### [YOUR OBJECTIVE]
Wherever the string "binder" occurs in a line of these records, report that line.

--------------------------------------------------

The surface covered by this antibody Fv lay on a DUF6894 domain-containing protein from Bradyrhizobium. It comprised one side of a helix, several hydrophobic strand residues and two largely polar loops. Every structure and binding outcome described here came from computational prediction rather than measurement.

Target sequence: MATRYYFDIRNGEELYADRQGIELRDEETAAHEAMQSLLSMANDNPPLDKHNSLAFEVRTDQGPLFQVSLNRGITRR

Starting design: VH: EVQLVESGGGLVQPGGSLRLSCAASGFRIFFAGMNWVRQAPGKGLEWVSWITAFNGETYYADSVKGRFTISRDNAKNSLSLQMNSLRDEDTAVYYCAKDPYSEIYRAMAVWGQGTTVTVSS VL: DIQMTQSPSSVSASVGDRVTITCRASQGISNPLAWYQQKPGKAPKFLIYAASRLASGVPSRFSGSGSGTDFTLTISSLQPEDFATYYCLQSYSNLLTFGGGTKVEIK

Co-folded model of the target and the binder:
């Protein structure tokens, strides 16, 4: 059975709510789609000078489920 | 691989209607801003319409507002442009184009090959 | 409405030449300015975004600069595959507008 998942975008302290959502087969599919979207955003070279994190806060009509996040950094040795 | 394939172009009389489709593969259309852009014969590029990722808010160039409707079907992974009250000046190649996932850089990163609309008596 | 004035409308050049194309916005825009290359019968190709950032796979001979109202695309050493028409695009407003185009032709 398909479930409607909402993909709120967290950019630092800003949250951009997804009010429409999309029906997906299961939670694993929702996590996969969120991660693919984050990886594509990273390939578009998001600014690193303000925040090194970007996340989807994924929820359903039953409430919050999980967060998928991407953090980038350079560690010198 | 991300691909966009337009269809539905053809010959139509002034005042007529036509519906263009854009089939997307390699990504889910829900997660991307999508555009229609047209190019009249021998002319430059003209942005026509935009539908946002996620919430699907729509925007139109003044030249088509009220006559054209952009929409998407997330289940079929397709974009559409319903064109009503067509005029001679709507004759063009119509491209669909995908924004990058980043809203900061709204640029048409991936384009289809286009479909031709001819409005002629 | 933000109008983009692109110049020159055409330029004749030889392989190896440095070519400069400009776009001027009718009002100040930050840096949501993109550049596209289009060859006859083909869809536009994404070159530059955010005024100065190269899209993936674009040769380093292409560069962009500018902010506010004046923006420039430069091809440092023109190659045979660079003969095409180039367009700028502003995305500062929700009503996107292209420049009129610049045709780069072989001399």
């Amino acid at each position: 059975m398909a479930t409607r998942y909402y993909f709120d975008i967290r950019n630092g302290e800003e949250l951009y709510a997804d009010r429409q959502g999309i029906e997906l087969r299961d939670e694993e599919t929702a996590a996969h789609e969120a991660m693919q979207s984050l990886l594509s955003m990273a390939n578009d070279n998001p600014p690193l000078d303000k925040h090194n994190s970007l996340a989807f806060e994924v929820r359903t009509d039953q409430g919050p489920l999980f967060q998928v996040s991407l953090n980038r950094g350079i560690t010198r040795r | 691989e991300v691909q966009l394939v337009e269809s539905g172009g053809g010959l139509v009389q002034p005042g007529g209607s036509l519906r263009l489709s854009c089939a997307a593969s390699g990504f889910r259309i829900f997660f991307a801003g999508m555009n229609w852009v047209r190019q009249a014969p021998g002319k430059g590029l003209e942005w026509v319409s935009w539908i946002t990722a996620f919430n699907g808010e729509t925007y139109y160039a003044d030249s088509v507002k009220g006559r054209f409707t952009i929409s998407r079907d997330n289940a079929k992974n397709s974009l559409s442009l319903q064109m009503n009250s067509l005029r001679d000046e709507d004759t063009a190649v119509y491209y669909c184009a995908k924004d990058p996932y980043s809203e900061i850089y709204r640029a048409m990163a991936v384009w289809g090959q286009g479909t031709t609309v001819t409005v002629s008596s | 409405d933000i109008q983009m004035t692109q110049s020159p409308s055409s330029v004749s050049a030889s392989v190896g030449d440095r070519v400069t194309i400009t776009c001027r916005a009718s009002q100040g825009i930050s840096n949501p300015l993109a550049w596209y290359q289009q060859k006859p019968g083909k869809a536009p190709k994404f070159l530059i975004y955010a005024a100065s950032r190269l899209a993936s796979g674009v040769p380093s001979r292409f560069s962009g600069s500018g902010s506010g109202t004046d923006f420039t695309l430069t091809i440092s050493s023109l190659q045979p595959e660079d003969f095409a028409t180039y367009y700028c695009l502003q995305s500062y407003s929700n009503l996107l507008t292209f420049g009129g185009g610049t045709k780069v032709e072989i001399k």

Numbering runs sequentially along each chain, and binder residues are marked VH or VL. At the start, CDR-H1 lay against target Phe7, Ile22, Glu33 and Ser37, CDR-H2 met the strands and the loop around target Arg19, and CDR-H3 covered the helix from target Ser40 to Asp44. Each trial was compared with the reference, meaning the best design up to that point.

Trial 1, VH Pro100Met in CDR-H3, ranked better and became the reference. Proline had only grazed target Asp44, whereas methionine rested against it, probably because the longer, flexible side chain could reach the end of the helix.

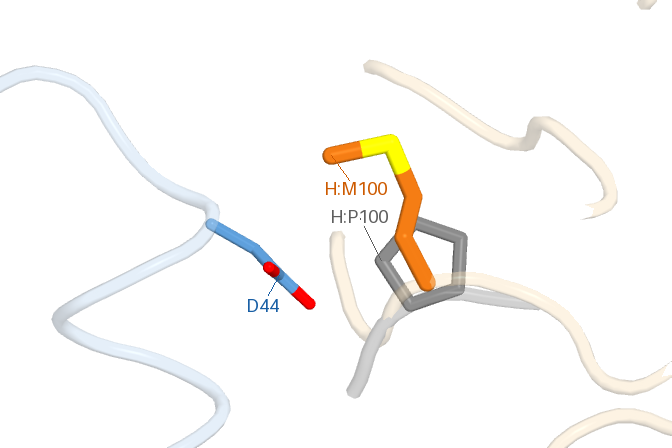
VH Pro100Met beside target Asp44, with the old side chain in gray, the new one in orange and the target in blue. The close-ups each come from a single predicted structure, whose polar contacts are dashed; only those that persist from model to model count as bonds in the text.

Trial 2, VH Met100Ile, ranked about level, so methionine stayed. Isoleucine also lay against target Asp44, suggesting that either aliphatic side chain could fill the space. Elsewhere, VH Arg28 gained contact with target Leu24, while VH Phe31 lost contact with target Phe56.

--------------------------------------------------

### [SOLVED EXERCISE]
Co-folded model of the target and the binder:
Numbering runs sequentially along each chain, and binder residues are marked VH or VL. At the start, CDR-H1 lay against target Phe7, Ile22, Glu33 and Ser37, CDR-H2 met the strands and the loop around target Arg19, and CDR-H3 covered the helix from target Ser40 to Asp44. Each trial was compared with the reference, meaning the best design up to that point.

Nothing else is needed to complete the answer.